La iglesia no la desalojaron, pero el párroco, recordando quizá, repentinamente que era, después de todo, un cura, propuso rezarle a la Santísima Virgen por nuestro venerable hermano infartado. Soy el mayor partidario de invocar a la Santísima Virgen y no creo que nadie pueda acusarme de lo contrario, pero encadenar una cincuentena (ojalá estuviese exagerando) de avemarías, uno tras otro, sin respiración entre medias, con el hilo musical de una reanimación, los cuchicheos de las cotillas del pueblo y treinta grados a la sombra, no me parece la mejor de las ideas. A partir del décimo avemaría, ya sólo contestábamos diez o quince de los asistentes. A partir del vigésimo, empecé a preguntarme, con creciente consternación, por qué a Nuestro Señor, en Su infinita sabiduría, no se le habría ocurrido instituir, entre los Sacramentos de Su Iglesia, alguno que, además de servir para fortalecer el alma ante el temor de la muerte, sirviese al mismo tiempo para fortalecer el cuerpo enfermo al que aún la muerte no se ha de llevar. Que la oración está muy bien, pero los Sacramentos poseen eficacia ex opere operato, que está todavía mejor. Al cabo, me dije: «¡Qué tonto, Gildo! ¿No servía para eso la unción de los enfermos?». Miré a los sacerdotes, a los cuatro: por ahí andaba el párroco, como un zarandillo, intentando mantener el control de la situación, encargándose de supervisar a las cinco o seis personas (de nuevo, ojalá estuviese exagerando) que estaban llamando a la ambulancia y procurando que el alcalde y sus dos cachorros (no sólo tengo un alcalde socialista, es que además tiene dos concejales que son aún más millennials que yo) dejasen de hacer el socialista por unos instantes; el vicario seguía encadenando, con un soniquete que cada vez se parecía más a un sortilegio del chamán de alguna tribu polinesia, avemaría tras avemaría; los otros dos, seguían cómodamente sentados en sus puestos junto al altar. «¿Para qué sirve un cura? ¿Para qué sirven cuatro?».

En la simpática Descalzos por el parque, Mildred Natwick, que interpreta a la madre de una Jane Fonda más insoportable que de costumbre y que se dedica a torturar a su pobre esposo Robert Redford, sufre una caída, cuando un apuesto pero bastante tarado Charles Boyer la acompaña a su casa. Se descubre el desenlace de su complicada velada a la mañana siguiente, cuando Ethel (Natwick), aparece en casa de la joven pareja vestida sólo con el kimono del Sr. Velasco (Boyer). Éste acaba apareciendo para dar las oportunas y muy caballerescas explicaciones: habiéndose caído en la nieve, consideró su deber mandar a la tintorería la ropa de Ethel, a quien subió hasta su apartamento con la ayuda de algunos vecinos, uno de los cuales, fue el que la desvistió:

«– Fue González quien le quitó la ropa, dice Velasco.

– ¡¿El señor González…?!

– ¡El doctor González!

– Doctor… Ah, el doctor González… Bueno, supongo que todo está en orden, entonces. Resulta muy conveniente tener un médico en el edificio.

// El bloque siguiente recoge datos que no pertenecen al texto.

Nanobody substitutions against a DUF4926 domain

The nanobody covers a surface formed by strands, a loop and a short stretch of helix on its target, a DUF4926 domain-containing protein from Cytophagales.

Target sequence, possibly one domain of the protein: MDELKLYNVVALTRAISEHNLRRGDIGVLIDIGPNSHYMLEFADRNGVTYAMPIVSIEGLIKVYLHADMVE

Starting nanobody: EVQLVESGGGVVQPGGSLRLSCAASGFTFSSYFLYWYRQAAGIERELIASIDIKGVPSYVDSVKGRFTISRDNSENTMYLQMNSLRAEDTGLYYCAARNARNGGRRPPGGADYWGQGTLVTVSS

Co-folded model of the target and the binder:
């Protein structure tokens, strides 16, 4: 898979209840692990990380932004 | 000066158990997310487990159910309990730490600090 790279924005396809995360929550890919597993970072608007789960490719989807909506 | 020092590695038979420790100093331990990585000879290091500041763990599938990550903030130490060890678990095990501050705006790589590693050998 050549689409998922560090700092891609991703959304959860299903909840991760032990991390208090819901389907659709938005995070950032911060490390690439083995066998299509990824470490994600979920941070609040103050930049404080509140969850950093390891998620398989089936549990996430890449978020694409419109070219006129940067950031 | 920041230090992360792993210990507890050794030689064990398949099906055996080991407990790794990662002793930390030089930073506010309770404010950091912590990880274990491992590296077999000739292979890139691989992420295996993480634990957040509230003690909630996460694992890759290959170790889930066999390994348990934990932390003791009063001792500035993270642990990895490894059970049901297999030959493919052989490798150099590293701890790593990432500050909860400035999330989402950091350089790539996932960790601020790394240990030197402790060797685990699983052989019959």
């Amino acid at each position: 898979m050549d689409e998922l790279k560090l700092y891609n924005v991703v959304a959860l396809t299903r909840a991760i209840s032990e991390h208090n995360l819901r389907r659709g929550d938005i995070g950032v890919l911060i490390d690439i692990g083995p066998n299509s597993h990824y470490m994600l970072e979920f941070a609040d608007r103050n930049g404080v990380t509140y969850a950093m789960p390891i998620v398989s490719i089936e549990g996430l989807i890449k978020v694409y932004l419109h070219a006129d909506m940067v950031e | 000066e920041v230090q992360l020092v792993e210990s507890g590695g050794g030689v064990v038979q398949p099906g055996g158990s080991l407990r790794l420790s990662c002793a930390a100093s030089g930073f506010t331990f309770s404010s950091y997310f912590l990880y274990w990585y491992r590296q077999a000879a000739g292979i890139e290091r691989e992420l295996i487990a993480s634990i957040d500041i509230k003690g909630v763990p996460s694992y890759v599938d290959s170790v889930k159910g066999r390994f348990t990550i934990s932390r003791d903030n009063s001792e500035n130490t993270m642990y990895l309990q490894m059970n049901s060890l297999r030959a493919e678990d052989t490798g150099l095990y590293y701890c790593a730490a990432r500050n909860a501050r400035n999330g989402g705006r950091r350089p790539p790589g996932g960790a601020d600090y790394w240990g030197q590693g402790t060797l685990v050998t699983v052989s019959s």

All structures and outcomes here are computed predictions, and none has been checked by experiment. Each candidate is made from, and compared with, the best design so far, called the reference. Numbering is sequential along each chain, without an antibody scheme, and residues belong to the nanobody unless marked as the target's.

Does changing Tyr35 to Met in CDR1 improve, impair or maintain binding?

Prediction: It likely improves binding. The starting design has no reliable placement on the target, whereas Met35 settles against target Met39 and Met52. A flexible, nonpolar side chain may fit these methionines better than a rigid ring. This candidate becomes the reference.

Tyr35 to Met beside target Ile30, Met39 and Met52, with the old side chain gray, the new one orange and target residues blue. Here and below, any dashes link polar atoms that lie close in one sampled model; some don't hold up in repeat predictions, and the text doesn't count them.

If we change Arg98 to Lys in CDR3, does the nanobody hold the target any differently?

– ¡Oh, pero él no es médico! Es doctor en Filosofía».

Les contaré que, gracias a Dios, el caballero no falleció. Lo reanimaron, lo mandaron al hospital, los chismosos locales ya tienen cuerda para lo que queda de las fiestas, el señor alcalde y su camarilla ya pueden presumir de la heroicidad de sus funcionarios y el cura que predicaba pudo seguir con su sermón, que no consideró necesario ni alterar, a pesar de las circunstancias, ni acortar, a pesar de la media hora tan simpática que nos habían tenido allí, viendo el espectáculo. La Misa continuó… Sin mí, que me marché, jurando no volver a poner un pie allí en lo que me quede de vida (y con lo que me quede de fe).

Quizá, camino del hospital, el caballero recuperó la suficiente consciencia como para tratar de poner en orden los recuerdos de su agitada matinée:

«– Y, estando en la iglesia y en riesgo inminente de muerte… ¿Quién andaba por ahí, aparte de los sanitarios?

– Pues estaban Gon y Pablo y otros dos…

– ¿Gon y Pablo?

– Los padres Gon y Pablo.

– Ah… Los padres… Menos mal. Es bueno saber que, al margen de que Vds. hayan conseguido salvarme la vida, había allí cuatro sacerdotes que me administrasen los últimos sacramentos…

–¡Oh, pero ellos no le administraron los últimos sacramentos! ¡Son curas modernistas!».